**EXERCISE PROMPT:** Starting at the top of the entries below, set down every line exactly, please, until you reach the line with "Target sequence (residues", which is included too.

**INPUT RECORDS:**
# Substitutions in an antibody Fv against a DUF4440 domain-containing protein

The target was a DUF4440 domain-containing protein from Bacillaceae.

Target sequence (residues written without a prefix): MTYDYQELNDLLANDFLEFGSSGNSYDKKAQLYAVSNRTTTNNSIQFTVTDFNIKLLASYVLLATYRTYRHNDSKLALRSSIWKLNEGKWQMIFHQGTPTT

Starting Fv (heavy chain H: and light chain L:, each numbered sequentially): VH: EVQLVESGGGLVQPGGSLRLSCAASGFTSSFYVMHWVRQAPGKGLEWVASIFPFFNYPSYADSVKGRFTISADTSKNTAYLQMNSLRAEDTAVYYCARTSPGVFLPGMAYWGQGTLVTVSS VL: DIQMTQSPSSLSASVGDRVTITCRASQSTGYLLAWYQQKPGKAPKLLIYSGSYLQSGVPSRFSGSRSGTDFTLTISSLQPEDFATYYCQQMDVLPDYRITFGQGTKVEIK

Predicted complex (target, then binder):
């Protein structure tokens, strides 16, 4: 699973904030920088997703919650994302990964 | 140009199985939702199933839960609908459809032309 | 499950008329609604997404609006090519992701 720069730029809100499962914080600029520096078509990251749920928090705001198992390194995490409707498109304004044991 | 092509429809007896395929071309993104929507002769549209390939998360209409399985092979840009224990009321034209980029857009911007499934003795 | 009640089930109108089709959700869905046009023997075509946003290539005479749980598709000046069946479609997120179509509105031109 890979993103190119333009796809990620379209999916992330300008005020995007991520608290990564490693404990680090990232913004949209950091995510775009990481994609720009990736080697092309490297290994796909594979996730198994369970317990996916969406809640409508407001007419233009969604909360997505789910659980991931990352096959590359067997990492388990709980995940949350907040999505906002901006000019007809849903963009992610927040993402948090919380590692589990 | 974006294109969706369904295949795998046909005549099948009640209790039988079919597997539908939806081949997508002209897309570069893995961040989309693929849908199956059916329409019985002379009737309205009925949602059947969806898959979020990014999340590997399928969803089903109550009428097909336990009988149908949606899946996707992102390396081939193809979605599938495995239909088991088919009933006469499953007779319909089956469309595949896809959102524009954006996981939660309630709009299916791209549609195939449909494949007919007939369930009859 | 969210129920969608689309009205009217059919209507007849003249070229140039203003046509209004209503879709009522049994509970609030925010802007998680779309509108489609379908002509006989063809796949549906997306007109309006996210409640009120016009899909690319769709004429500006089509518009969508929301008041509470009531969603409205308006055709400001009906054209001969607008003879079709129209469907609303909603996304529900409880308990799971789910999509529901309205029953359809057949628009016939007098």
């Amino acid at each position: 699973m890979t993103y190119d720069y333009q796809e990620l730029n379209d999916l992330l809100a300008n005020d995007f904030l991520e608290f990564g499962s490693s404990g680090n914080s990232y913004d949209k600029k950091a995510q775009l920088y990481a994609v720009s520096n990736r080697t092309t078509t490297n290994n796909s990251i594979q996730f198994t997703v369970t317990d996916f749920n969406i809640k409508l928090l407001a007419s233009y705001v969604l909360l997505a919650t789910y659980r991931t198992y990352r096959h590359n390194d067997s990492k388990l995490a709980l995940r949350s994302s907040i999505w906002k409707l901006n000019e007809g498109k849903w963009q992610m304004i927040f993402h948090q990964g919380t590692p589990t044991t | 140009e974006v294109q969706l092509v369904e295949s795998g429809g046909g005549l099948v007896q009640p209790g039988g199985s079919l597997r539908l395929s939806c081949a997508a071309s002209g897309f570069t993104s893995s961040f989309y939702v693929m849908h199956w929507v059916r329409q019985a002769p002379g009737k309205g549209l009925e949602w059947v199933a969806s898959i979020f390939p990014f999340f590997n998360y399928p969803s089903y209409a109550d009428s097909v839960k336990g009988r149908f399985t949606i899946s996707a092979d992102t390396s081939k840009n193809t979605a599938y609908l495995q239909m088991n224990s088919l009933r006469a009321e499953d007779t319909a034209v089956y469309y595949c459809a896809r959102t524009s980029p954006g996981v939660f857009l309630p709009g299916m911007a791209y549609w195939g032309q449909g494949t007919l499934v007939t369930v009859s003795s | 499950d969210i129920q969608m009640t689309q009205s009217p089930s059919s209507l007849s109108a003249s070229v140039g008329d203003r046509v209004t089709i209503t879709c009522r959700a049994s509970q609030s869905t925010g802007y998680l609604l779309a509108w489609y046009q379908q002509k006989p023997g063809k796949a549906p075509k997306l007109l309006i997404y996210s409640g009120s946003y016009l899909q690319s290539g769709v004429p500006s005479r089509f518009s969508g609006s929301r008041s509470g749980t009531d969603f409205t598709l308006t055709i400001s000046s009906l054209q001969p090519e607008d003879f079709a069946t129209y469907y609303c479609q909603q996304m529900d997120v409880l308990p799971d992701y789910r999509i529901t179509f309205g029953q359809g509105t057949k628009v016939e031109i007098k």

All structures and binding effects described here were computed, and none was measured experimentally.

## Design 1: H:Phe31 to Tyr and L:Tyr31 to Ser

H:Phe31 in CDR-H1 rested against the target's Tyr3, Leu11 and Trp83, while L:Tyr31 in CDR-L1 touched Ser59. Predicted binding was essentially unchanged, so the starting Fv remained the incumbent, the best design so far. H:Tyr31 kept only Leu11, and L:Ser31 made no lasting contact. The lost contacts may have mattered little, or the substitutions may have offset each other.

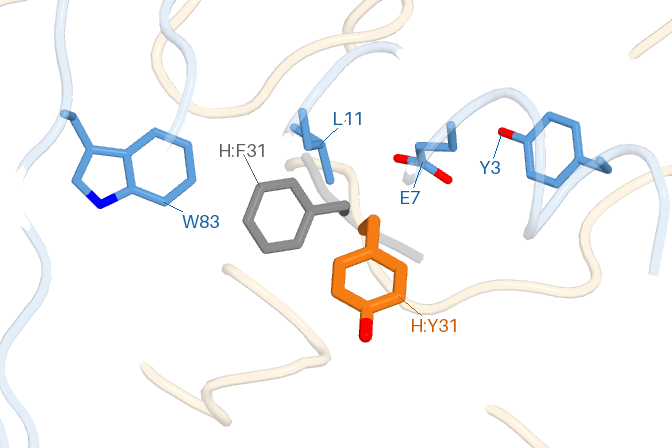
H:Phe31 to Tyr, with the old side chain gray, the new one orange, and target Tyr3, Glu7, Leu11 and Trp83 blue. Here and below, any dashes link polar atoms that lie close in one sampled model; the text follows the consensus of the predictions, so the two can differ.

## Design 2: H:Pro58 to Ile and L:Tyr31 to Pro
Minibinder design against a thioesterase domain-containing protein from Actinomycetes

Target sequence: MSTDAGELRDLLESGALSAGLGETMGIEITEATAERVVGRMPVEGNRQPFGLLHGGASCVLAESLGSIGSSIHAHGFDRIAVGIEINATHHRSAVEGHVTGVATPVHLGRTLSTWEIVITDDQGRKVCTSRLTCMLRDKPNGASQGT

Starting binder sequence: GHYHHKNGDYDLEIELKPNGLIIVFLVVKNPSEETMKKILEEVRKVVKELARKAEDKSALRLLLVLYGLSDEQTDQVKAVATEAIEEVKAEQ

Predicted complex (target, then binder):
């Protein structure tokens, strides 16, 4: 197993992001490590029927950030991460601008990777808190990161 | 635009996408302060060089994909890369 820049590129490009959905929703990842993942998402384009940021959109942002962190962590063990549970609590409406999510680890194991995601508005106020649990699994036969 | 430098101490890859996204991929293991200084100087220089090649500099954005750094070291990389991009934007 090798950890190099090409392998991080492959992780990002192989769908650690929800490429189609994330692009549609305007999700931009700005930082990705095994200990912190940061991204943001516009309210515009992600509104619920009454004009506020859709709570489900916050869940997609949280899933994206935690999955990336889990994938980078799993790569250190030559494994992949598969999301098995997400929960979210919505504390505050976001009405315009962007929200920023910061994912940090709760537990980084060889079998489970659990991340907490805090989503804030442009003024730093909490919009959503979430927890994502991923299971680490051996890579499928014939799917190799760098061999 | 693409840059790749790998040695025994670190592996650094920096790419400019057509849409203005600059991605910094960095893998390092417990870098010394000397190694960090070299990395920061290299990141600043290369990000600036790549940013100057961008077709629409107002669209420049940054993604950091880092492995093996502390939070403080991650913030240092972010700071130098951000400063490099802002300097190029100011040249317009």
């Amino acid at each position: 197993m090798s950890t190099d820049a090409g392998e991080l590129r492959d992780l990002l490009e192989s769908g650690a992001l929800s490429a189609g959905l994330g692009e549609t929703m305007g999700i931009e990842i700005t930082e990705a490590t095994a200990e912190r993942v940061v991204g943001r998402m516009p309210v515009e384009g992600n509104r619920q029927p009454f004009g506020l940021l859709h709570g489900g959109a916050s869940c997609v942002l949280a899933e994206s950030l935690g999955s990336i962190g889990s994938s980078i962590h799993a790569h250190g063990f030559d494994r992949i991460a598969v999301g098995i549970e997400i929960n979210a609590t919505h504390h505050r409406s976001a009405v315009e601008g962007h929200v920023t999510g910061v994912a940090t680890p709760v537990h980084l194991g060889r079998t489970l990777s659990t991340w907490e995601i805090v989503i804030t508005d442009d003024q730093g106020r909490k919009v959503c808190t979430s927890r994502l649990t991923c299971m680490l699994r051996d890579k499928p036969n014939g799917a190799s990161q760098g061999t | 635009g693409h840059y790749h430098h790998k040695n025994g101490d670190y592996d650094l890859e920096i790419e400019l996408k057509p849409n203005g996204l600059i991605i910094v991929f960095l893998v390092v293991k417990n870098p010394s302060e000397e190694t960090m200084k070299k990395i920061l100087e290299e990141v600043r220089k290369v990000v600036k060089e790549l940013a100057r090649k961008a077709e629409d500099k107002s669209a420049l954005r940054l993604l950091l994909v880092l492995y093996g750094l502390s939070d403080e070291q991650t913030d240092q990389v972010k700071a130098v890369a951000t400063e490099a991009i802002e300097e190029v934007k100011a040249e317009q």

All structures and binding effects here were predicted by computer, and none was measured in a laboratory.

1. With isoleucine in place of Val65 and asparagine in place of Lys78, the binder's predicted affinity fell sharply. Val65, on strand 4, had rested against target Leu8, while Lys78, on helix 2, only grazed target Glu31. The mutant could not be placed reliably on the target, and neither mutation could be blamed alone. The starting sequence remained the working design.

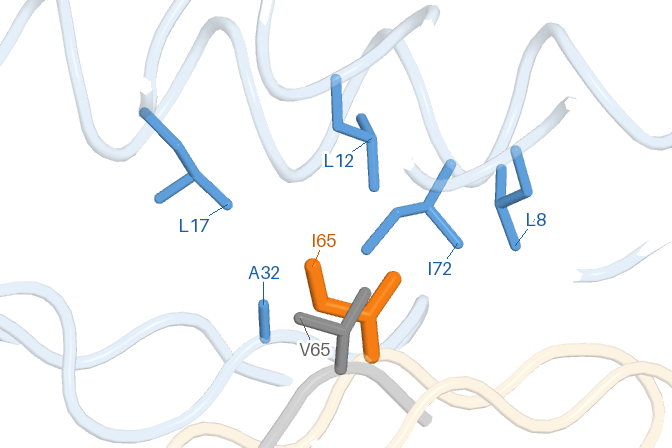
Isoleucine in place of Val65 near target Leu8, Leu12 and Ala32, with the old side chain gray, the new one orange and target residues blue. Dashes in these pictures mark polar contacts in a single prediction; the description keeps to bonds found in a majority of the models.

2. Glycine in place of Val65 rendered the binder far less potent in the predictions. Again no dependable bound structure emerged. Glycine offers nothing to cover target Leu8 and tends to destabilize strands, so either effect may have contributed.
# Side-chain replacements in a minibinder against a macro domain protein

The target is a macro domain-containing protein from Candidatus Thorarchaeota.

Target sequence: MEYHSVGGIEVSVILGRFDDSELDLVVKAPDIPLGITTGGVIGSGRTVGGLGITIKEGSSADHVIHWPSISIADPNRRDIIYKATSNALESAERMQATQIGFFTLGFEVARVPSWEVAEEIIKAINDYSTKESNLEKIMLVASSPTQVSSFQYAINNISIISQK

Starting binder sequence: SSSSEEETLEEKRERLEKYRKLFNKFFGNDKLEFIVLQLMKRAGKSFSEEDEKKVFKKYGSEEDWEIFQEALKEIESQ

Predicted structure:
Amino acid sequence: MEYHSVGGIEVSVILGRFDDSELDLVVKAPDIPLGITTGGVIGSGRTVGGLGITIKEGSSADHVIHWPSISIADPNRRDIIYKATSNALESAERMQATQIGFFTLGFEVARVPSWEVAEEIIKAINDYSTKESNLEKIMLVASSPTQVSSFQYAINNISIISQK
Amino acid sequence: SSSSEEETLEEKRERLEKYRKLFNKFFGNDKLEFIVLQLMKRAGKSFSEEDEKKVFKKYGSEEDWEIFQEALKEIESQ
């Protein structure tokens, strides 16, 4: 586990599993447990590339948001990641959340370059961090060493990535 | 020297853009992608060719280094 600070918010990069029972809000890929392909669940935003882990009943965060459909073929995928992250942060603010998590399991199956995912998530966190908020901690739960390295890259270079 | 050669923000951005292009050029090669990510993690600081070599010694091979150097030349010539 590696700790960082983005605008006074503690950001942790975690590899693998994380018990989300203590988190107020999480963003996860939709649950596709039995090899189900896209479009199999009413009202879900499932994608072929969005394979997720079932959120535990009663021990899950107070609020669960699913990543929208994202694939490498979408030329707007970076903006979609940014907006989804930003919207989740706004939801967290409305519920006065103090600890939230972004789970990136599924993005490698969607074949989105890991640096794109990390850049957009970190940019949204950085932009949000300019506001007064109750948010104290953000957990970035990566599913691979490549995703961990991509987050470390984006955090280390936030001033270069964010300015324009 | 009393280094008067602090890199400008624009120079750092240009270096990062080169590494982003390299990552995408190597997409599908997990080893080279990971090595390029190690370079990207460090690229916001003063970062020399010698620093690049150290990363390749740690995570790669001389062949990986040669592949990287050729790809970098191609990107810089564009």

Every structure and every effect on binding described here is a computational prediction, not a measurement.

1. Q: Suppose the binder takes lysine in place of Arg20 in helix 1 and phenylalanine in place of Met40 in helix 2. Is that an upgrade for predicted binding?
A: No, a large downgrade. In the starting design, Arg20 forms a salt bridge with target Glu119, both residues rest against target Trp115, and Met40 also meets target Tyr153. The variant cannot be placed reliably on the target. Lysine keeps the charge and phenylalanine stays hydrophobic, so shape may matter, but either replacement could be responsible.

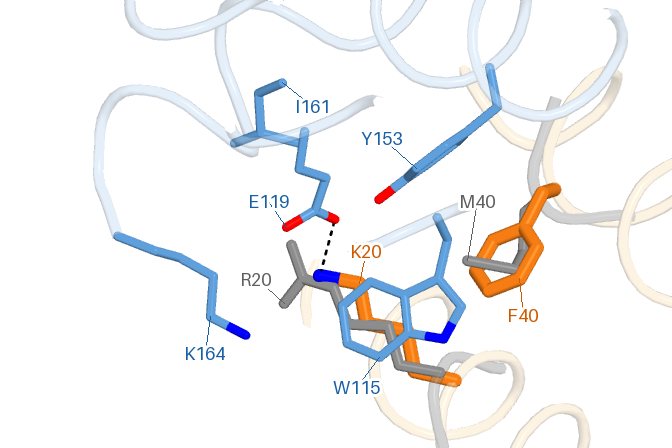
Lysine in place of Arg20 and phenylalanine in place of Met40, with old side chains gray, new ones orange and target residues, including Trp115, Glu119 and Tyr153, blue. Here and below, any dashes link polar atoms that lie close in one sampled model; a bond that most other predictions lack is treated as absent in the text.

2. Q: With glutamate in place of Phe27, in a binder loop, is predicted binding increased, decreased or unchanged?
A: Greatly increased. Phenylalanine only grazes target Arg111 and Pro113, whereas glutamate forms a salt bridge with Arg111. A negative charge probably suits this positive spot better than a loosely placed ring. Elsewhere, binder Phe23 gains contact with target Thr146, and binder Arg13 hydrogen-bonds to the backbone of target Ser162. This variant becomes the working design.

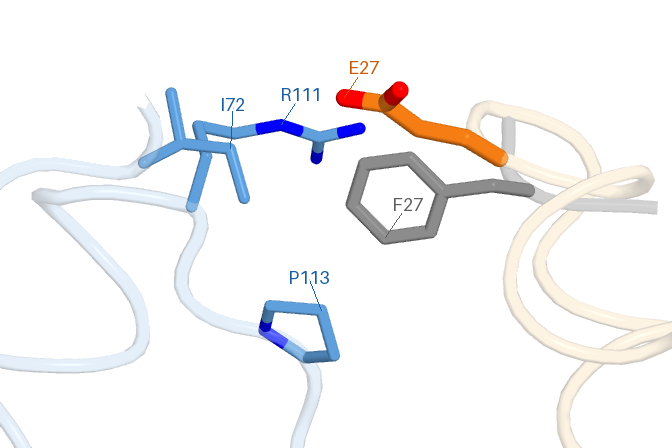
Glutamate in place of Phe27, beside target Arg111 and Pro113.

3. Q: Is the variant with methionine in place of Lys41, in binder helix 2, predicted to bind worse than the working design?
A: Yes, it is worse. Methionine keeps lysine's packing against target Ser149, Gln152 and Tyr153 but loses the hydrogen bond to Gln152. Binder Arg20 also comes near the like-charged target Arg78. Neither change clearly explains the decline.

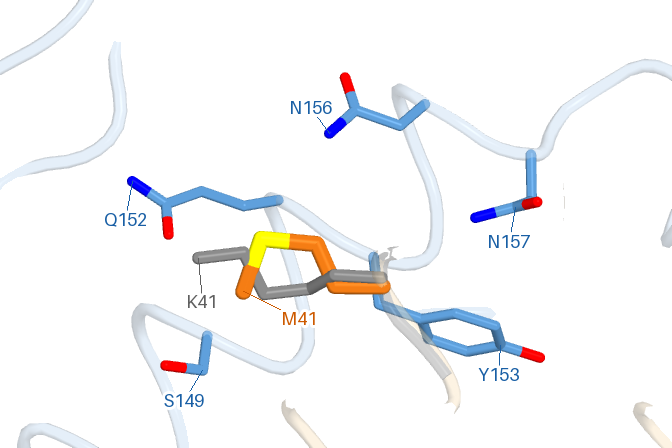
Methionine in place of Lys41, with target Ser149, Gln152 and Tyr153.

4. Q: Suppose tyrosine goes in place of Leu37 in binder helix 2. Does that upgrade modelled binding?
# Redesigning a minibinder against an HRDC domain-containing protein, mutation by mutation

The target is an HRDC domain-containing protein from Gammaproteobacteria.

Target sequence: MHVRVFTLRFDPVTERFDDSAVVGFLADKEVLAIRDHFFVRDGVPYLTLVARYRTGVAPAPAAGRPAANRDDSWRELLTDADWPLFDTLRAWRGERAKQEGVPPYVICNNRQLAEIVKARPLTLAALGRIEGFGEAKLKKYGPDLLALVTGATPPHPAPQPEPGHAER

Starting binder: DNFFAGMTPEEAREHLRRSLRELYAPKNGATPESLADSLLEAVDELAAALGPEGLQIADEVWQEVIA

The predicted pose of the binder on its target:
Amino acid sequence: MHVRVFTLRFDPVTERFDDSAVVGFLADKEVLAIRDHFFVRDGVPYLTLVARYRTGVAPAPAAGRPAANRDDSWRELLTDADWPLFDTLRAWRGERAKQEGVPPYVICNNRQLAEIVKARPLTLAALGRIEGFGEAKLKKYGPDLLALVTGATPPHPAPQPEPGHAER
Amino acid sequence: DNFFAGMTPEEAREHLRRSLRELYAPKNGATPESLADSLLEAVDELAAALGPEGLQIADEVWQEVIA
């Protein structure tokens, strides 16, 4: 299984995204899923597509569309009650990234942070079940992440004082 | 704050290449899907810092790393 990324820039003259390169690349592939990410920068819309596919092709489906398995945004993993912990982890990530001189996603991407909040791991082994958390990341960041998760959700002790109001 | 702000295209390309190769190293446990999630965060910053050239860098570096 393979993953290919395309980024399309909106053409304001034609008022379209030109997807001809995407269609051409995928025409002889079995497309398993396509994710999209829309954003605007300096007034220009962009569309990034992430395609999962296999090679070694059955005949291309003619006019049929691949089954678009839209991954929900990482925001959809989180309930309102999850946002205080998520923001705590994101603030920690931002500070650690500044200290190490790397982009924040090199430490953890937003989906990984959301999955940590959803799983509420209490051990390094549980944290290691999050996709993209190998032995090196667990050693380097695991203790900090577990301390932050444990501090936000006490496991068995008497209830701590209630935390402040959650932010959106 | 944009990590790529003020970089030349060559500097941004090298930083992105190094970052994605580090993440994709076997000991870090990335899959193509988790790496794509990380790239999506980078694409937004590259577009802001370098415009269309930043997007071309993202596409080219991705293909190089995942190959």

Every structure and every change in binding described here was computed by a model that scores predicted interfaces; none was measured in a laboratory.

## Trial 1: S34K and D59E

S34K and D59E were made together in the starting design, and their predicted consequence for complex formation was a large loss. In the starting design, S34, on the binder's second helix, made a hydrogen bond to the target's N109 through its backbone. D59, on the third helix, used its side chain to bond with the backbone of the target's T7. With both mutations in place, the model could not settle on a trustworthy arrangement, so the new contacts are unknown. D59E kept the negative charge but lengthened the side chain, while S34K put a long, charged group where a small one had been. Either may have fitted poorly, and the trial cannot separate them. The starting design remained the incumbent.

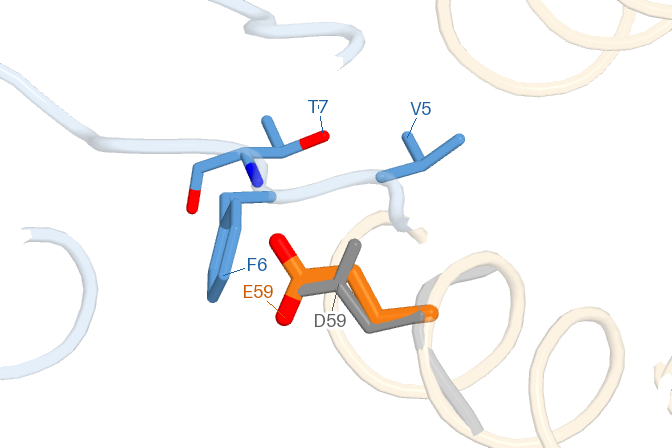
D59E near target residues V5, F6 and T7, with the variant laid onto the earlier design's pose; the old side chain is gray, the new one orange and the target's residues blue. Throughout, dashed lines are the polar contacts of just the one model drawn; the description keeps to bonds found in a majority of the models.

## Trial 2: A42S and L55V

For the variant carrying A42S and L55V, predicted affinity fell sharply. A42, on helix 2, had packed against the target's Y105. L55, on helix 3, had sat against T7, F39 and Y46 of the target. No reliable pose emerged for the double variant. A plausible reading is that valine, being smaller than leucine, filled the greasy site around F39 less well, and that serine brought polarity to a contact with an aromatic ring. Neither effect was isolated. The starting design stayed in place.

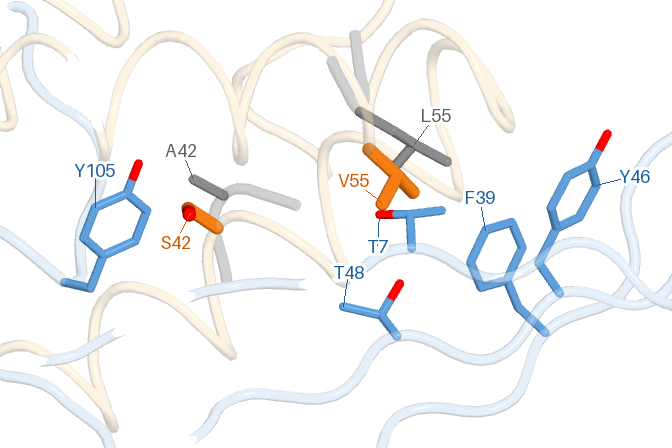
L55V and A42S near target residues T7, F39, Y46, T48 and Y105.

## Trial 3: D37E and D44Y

**ANSWER BOX:**
# Substitutions in an antibody Fv against a DUF4440 domain-containing protein

The target was a DUF4440 domain-containing protein from Bacillaceae.

Target sequence (residues written without a prefix): MTYDYQELNDLLANDFLEFGSSGNSYDKKAQLYAVSNRTTTNNSIQFTVTDFNIKLLASYVLLATYRTYRHNDSKLALRSSIWKLNEGKWQMIFHQGTPTT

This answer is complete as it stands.